Look for the word "covered" in the material below. Copy each line that has it.
+ + +
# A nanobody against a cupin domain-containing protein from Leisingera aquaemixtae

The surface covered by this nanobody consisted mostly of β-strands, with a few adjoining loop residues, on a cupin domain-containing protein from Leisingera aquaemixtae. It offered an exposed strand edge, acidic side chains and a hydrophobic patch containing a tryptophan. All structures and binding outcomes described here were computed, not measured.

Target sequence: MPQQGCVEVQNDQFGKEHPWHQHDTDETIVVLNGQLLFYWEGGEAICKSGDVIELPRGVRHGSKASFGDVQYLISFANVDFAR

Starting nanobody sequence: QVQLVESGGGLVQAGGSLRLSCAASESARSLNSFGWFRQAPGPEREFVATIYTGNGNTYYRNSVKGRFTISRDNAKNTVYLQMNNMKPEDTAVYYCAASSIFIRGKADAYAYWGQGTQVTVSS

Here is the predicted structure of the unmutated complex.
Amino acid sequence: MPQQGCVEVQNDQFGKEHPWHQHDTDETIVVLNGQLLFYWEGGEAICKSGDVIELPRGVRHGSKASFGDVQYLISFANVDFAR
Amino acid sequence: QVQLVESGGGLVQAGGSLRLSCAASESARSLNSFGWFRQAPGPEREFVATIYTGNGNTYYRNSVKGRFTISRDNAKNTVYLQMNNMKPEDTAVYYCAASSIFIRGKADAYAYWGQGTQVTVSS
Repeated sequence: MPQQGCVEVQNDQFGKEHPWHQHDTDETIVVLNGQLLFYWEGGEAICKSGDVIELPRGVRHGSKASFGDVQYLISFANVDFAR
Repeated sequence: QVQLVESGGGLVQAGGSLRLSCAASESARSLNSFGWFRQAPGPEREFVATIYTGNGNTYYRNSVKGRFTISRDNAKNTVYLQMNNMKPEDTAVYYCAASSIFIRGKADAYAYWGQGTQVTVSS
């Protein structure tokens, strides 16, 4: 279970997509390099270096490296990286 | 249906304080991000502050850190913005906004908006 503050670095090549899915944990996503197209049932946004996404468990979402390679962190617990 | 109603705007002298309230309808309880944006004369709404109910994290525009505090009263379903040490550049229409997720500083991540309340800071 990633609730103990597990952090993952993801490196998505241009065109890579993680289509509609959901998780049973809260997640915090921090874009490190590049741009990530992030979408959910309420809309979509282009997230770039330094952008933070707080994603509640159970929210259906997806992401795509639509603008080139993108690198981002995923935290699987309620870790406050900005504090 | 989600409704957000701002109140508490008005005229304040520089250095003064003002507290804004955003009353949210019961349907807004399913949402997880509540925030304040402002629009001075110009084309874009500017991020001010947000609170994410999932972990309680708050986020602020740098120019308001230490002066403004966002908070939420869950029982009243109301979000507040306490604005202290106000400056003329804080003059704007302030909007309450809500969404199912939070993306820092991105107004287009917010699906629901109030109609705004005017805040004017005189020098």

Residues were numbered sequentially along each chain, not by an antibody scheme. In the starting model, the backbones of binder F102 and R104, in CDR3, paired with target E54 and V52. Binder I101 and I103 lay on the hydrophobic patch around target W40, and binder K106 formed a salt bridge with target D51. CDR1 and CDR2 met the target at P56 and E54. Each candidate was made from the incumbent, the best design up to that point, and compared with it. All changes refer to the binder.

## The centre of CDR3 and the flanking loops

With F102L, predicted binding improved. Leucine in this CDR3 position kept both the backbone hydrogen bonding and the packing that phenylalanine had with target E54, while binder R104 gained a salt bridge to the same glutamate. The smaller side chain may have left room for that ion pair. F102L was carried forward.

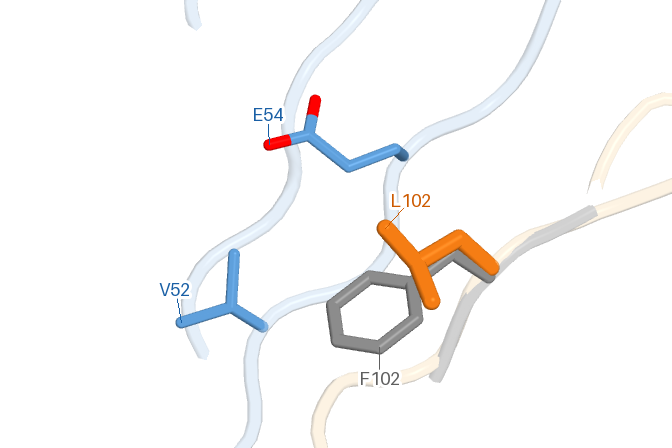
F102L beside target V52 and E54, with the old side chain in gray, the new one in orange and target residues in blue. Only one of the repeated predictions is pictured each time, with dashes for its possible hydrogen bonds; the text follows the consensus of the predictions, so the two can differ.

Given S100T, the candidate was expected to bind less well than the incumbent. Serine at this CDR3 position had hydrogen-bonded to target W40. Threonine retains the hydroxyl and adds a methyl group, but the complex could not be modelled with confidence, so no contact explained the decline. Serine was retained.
+ + +
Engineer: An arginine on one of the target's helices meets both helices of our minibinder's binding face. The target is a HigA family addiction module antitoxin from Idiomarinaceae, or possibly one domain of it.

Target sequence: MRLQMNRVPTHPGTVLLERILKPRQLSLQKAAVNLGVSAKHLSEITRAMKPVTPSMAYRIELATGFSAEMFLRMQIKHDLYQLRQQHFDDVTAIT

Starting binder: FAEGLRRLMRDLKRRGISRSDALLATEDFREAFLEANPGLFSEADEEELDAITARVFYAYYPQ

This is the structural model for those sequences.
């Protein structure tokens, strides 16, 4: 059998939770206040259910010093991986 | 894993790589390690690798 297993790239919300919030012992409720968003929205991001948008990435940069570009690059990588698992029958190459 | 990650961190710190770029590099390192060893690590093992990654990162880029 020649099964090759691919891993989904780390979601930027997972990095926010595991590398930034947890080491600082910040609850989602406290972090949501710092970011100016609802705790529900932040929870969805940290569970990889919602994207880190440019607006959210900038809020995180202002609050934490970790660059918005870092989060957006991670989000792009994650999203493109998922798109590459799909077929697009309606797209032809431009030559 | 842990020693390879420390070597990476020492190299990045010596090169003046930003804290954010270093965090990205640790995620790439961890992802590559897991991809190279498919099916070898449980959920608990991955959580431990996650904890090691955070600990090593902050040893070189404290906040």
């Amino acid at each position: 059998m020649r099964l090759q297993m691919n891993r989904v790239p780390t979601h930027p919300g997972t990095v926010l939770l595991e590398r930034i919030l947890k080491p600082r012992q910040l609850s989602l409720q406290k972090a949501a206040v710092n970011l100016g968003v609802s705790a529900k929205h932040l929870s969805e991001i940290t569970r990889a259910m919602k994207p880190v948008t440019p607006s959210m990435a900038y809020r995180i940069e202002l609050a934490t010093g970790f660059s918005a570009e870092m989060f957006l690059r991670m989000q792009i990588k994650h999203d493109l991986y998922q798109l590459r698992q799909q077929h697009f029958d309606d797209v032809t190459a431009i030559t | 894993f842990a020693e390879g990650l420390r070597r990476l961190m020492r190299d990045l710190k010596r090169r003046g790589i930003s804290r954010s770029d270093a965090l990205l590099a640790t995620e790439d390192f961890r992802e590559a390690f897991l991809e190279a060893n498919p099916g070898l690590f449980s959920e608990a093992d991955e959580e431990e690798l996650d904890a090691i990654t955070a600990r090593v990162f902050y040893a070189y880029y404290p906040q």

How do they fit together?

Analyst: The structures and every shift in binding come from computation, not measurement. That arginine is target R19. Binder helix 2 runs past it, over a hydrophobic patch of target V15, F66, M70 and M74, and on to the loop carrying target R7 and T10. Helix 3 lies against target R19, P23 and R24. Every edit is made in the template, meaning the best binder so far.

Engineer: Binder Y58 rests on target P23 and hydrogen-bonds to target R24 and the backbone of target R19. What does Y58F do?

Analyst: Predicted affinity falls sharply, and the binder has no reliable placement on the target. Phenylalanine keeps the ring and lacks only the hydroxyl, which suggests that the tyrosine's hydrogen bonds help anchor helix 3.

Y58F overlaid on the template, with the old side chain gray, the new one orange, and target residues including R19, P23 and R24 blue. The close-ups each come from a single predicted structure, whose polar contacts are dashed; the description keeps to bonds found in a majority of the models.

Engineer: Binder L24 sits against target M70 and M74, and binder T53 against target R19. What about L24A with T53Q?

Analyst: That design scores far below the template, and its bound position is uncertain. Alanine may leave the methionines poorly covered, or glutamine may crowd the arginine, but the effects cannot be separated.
+ + +
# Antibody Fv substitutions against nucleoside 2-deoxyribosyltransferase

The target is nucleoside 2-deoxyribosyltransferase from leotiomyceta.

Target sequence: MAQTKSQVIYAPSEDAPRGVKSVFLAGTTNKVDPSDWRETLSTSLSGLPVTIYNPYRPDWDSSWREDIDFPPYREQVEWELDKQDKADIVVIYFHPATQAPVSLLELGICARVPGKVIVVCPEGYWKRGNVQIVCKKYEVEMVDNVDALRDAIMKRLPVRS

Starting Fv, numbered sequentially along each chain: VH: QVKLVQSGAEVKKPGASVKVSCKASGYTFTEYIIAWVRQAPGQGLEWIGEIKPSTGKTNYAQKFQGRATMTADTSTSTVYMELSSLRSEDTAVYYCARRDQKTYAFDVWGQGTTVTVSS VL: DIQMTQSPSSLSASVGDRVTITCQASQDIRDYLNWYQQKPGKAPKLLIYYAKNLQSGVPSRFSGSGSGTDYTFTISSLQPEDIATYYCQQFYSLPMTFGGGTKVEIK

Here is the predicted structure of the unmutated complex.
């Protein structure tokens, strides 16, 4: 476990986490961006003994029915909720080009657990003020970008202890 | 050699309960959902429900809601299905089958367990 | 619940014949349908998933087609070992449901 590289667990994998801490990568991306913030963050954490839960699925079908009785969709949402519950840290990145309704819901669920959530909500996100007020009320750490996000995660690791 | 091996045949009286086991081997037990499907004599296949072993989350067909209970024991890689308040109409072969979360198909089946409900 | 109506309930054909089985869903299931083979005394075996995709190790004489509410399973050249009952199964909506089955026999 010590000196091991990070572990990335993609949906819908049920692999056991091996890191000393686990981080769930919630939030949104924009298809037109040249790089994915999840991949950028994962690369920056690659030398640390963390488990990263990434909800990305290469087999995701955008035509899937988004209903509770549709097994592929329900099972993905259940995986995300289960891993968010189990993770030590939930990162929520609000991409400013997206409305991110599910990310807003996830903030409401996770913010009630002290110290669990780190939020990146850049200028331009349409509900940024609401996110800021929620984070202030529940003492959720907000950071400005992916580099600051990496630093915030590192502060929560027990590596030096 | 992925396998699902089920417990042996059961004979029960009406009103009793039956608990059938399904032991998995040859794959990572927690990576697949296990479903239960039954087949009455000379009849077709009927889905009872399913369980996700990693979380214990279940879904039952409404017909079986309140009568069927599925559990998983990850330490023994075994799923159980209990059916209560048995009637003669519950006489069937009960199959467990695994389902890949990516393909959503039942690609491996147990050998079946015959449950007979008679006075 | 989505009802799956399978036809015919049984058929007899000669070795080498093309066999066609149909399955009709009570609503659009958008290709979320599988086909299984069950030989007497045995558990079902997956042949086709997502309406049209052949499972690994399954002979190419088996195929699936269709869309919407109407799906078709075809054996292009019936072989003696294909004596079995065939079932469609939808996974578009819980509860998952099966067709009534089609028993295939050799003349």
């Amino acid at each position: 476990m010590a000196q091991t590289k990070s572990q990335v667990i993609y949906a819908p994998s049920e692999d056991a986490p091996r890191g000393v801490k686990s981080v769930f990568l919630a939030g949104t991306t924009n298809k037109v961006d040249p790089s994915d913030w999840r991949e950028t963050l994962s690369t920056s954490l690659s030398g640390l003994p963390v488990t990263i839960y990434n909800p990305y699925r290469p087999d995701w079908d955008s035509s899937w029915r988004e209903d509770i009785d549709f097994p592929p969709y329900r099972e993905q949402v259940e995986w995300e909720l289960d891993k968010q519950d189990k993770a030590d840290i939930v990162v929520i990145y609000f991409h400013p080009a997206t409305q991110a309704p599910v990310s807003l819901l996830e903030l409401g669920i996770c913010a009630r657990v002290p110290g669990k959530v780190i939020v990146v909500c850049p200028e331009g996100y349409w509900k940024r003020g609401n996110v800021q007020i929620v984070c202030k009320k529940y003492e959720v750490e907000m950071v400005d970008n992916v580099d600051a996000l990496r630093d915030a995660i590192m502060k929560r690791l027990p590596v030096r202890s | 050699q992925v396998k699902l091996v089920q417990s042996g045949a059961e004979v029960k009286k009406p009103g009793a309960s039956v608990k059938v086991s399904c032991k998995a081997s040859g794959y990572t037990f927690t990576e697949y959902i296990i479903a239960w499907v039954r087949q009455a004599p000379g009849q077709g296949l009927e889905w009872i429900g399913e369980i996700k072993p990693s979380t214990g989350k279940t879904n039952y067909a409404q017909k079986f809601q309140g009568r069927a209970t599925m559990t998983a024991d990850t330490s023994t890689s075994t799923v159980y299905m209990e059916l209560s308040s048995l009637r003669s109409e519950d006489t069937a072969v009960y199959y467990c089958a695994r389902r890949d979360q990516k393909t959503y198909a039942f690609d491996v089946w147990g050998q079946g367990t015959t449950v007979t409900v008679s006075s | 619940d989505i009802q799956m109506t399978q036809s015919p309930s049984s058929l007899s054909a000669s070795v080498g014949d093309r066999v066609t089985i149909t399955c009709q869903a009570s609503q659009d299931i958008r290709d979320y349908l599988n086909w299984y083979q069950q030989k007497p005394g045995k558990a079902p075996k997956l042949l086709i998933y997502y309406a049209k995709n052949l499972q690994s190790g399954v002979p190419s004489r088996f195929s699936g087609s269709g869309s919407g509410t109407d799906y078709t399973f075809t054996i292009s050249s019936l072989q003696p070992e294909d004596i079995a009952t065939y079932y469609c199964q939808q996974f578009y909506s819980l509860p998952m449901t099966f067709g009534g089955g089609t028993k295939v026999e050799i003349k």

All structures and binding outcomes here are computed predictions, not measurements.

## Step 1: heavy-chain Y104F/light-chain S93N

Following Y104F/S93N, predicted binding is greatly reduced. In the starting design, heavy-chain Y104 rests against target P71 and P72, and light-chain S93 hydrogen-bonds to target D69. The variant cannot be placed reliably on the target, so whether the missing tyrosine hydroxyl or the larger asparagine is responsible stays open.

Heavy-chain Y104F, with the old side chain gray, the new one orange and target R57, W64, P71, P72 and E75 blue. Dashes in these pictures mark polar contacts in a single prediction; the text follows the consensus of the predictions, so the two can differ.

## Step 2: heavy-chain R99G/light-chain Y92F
+ + +
EXERCISE OUTPUT:
The surface covered by this nanobody consisted mostly of β-strands, with a few adjoining loop residues, on a cupin domain-containing protein from Leisingera aquaemixtae. It offered an exposed strand edge, acidic side chains and a hydrophobic patch containing a tryptophan. All structures and binding outcomes described here were computed, not measured.
Analyst: That design scores far below the template, and its bound position is uncertain. Alanine may leave the methionines poorly covered, or glutamine may crowd the arginine, but the effects cannot be separated.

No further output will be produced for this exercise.